Madden, like the sport it emulates, is a cyclical thing. Year after year teams trot out some changes (rosters, game plans or coaches) in hopes of achieving a better result that the prior year. Most of the time the teams are not dramatically different, and in the end fans still watch because each year unfolds differently – oftentimes in unexpected ways. Madden is perhaps a bit more predictable, but the parallels are certainly there. This year’s Madden trots out its best game of football in a few years.

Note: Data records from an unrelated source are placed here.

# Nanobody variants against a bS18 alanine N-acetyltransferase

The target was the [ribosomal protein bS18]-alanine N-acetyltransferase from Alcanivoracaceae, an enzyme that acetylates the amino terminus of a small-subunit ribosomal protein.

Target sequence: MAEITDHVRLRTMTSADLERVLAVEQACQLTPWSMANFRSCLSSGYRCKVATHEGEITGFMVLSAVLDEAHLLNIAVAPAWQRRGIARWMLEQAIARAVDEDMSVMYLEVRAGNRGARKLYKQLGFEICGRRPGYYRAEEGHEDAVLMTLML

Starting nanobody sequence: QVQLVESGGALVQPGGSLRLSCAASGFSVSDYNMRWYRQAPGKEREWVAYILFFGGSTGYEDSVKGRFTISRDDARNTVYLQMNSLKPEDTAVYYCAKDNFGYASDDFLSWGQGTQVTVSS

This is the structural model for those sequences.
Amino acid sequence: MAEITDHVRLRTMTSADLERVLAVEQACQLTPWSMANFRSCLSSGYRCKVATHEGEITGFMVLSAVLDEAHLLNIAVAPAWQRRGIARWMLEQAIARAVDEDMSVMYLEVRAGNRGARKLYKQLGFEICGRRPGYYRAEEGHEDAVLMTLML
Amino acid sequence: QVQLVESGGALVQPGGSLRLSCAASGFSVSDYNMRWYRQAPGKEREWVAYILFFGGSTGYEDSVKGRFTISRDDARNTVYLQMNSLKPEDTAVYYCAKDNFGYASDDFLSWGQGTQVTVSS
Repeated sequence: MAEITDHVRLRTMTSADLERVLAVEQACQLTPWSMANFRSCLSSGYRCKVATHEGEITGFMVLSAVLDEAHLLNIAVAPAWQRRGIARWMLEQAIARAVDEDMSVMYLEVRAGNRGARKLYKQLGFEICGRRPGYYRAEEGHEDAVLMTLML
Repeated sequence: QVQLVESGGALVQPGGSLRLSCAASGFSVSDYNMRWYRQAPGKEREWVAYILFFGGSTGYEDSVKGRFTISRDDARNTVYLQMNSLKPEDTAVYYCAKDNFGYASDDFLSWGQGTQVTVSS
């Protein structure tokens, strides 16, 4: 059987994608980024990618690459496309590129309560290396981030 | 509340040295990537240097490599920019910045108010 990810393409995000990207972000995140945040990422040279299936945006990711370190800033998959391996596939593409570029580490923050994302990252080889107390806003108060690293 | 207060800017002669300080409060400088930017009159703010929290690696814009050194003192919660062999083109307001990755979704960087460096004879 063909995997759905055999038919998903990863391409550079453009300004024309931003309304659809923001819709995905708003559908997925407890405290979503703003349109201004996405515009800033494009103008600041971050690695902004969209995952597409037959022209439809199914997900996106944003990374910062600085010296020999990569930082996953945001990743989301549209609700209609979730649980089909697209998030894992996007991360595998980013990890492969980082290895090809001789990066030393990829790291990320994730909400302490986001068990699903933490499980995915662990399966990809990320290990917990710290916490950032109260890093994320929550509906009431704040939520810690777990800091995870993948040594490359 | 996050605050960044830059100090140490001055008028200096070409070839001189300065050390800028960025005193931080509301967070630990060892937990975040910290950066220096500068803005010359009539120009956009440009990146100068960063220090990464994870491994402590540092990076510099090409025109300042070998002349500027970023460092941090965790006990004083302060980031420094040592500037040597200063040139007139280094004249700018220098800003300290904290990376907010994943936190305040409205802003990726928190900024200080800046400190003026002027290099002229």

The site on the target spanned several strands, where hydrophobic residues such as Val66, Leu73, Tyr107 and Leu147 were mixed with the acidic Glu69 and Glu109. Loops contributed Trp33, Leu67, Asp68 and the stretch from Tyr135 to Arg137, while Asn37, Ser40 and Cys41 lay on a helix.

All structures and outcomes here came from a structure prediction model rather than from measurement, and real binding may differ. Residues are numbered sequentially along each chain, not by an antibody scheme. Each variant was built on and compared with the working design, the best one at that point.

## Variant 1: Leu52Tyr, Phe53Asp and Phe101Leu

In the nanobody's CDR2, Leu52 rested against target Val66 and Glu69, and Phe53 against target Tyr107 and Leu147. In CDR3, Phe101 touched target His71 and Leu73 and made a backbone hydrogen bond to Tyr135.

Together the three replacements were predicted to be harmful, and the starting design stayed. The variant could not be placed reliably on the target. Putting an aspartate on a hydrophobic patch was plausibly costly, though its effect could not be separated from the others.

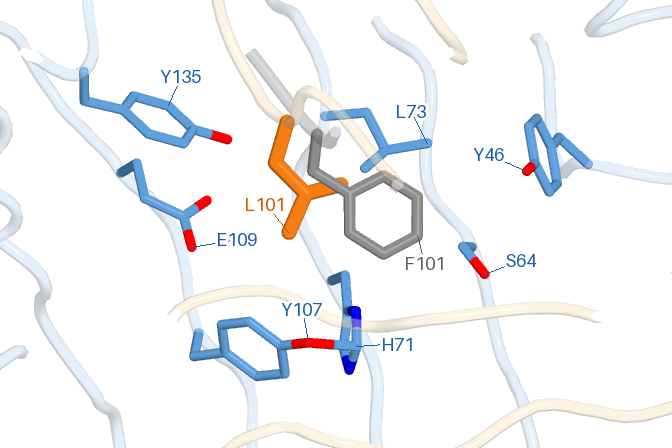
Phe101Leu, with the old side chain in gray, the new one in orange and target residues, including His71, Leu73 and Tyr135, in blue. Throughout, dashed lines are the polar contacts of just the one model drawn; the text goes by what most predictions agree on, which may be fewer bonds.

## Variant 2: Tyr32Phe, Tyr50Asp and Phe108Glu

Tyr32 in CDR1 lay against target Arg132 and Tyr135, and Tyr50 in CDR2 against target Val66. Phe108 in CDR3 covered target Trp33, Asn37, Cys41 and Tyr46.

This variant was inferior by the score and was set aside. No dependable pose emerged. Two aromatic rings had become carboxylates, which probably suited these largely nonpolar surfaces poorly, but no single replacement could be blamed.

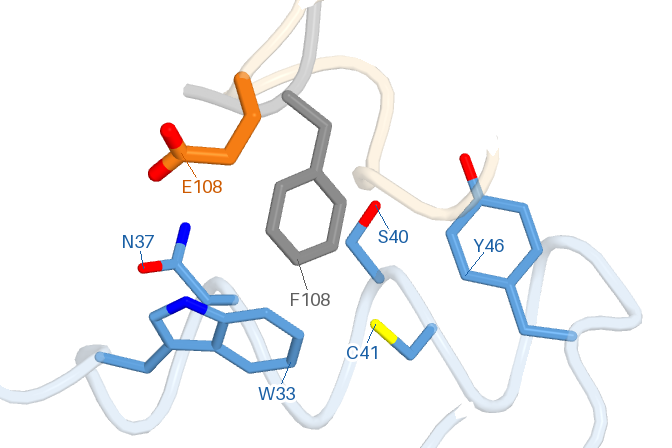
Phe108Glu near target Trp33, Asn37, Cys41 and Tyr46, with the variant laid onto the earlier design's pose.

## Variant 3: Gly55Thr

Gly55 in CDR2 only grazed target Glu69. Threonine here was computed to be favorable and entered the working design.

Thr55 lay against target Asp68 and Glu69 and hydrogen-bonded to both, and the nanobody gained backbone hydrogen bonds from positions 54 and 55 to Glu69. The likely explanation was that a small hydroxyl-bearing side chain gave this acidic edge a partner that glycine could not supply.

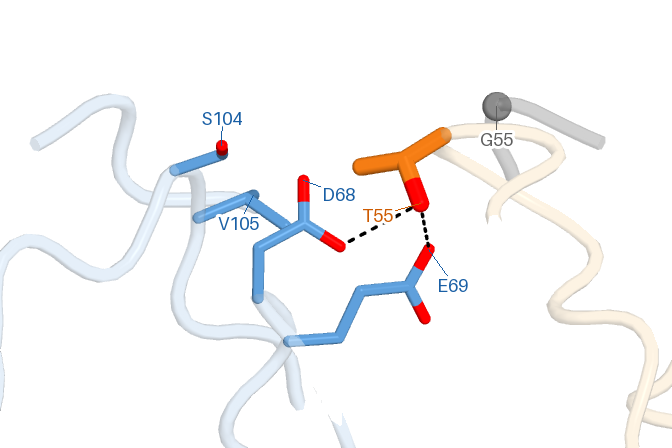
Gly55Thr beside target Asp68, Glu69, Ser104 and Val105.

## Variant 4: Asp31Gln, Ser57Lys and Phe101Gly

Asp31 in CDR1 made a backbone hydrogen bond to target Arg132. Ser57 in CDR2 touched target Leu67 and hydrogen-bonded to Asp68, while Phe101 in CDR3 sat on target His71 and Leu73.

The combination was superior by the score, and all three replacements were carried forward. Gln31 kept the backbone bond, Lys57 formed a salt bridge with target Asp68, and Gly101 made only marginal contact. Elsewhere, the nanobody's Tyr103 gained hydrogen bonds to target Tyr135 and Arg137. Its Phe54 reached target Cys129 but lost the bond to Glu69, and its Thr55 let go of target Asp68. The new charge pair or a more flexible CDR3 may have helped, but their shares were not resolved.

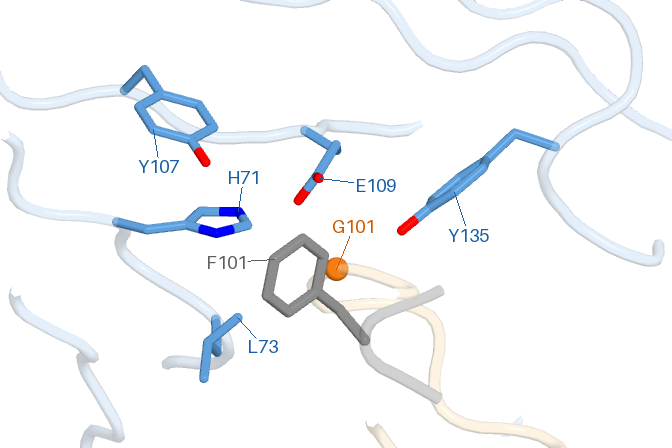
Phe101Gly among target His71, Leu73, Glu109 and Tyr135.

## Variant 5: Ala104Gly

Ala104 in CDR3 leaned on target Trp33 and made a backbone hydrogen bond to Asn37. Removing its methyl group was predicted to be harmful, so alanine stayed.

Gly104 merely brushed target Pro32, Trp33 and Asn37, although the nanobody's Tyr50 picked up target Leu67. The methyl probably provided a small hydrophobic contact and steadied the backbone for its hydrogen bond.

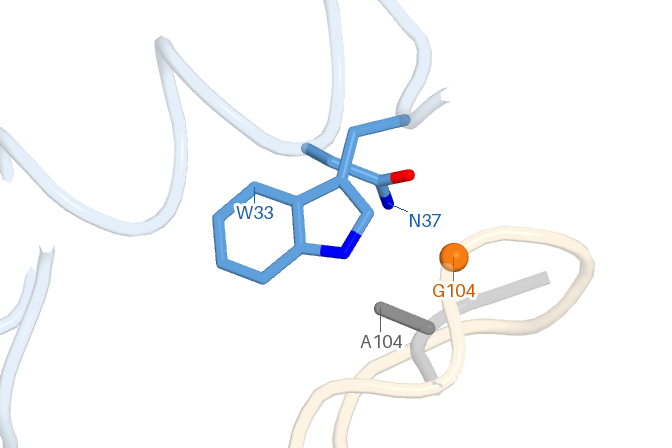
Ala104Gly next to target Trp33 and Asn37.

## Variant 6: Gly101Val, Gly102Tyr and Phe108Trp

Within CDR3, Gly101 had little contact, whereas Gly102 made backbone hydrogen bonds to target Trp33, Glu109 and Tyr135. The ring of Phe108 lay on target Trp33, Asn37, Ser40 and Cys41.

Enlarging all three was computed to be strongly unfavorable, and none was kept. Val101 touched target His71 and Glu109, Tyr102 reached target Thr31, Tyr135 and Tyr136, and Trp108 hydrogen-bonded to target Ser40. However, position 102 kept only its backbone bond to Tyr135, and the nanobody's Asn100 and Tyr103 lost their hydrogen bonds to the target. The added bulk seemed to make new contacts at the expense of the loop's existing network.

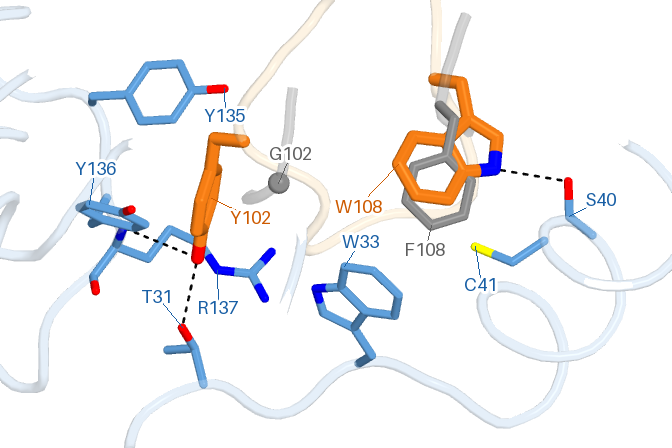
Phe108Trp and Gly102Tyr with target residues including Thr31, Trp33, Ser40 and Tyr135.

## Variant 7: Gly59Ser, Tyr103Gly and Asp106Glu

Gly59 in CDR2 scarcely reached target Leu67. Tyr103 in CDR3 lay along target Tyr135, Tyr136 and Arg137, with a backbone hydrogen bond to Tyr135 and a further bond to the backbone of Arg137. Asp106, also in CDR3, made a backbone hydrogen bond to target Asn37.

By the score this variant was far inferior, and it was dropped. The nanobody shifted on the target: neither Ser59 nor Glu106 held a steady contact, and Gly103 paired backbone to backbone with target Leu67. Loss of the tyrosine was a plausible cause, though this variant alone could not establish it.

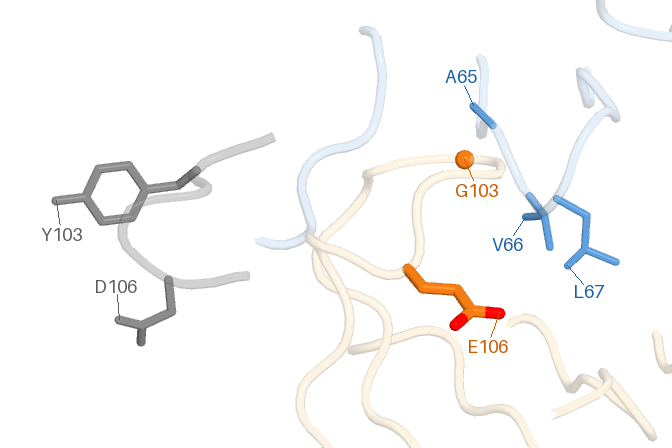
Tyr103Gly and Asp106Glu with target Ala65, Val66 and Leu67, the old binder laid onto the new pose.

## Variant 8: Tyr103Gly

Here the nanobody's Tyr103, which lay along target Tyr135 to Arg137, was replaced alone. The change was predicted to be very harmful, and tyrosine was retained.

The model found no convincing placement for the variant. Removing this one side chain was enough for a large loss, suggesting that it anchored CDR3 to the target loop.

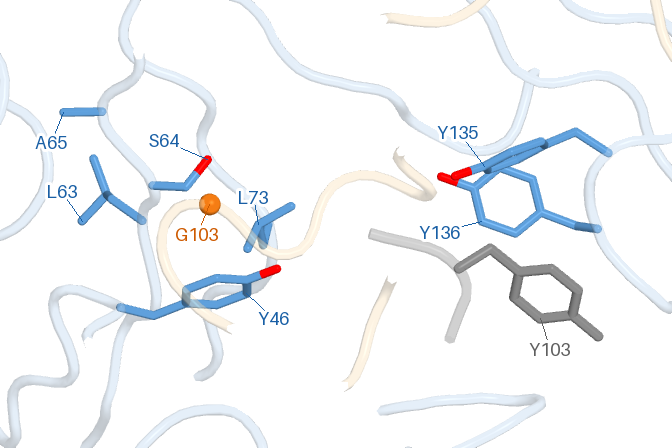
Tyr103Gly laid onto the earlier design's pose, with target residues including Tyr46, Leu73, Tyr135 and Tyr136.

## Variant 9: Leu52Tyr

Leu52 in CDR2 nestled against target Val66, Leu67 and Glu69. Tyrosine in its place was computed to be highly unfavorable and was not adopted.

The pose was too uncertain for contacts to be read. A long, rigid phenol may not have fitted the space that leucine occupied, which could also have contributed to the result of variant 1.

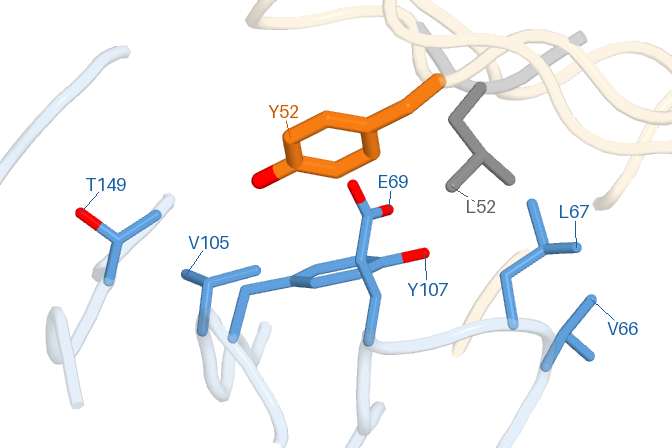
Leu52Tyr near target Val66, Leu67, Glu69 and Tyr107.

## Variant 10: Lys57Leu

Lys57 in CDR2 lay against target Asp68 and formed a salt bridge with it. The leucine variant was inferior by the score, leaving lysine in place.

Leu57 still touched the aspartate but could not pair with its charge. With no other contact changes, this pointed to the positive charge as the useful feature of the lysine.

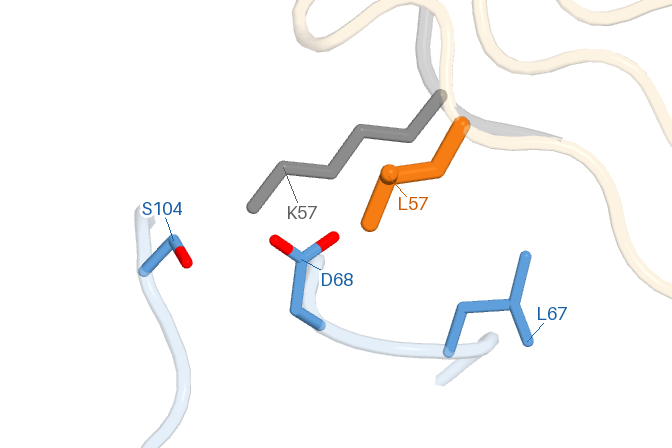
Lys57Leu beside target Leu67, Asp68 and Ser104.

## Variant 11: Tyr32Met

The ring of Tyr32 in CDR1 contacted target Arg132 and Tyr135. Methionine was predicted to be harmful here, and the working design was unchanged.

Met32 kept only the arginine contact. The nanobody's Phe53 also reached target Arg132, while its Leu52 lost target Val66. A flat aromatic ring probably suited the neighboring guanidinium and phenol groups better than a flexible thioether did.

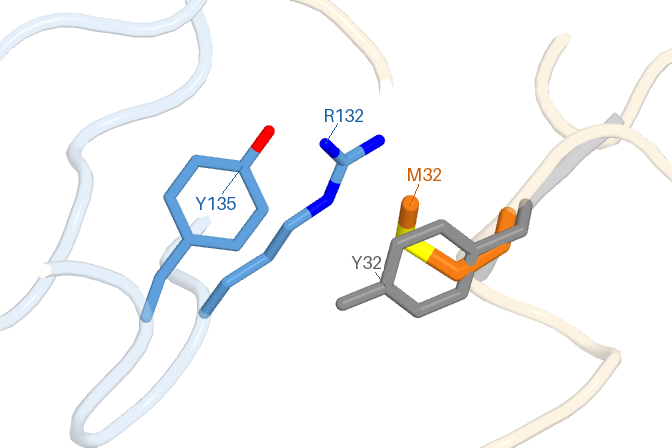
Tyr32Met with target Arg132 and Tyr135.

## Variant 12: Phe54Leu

Of course, the key here is that these are steps, not sprints. Thankfully we are not talking about baby steps, because there are some notable improvements. Still, at the end of the day, we have the modes you would expect, the roster updates you would expect and a few new bells and whistles. That is enough for me to enjoy the latest iteration, which I have been playing heavily since its release and am finally going to write about.
First and foremost, I find it amusing that a game featuring Richard Sherman of the vaunted Seahawks pass defense on the cover can have such a questionable pass defense game. Last year’s game was all about the running for me (though this was more true on the PlayStation 3 than the PlayStation 4). This year running is tough. It is also a good deal more realistic. In last year’s Madden 25 on the PS3, on All-Pro difficulty I can run for several hundred yards no problem. On the PS4 version, it was a problem – but All-Pro and Madden difficulty still yielded about 150-250 yards a game on default game clock settings.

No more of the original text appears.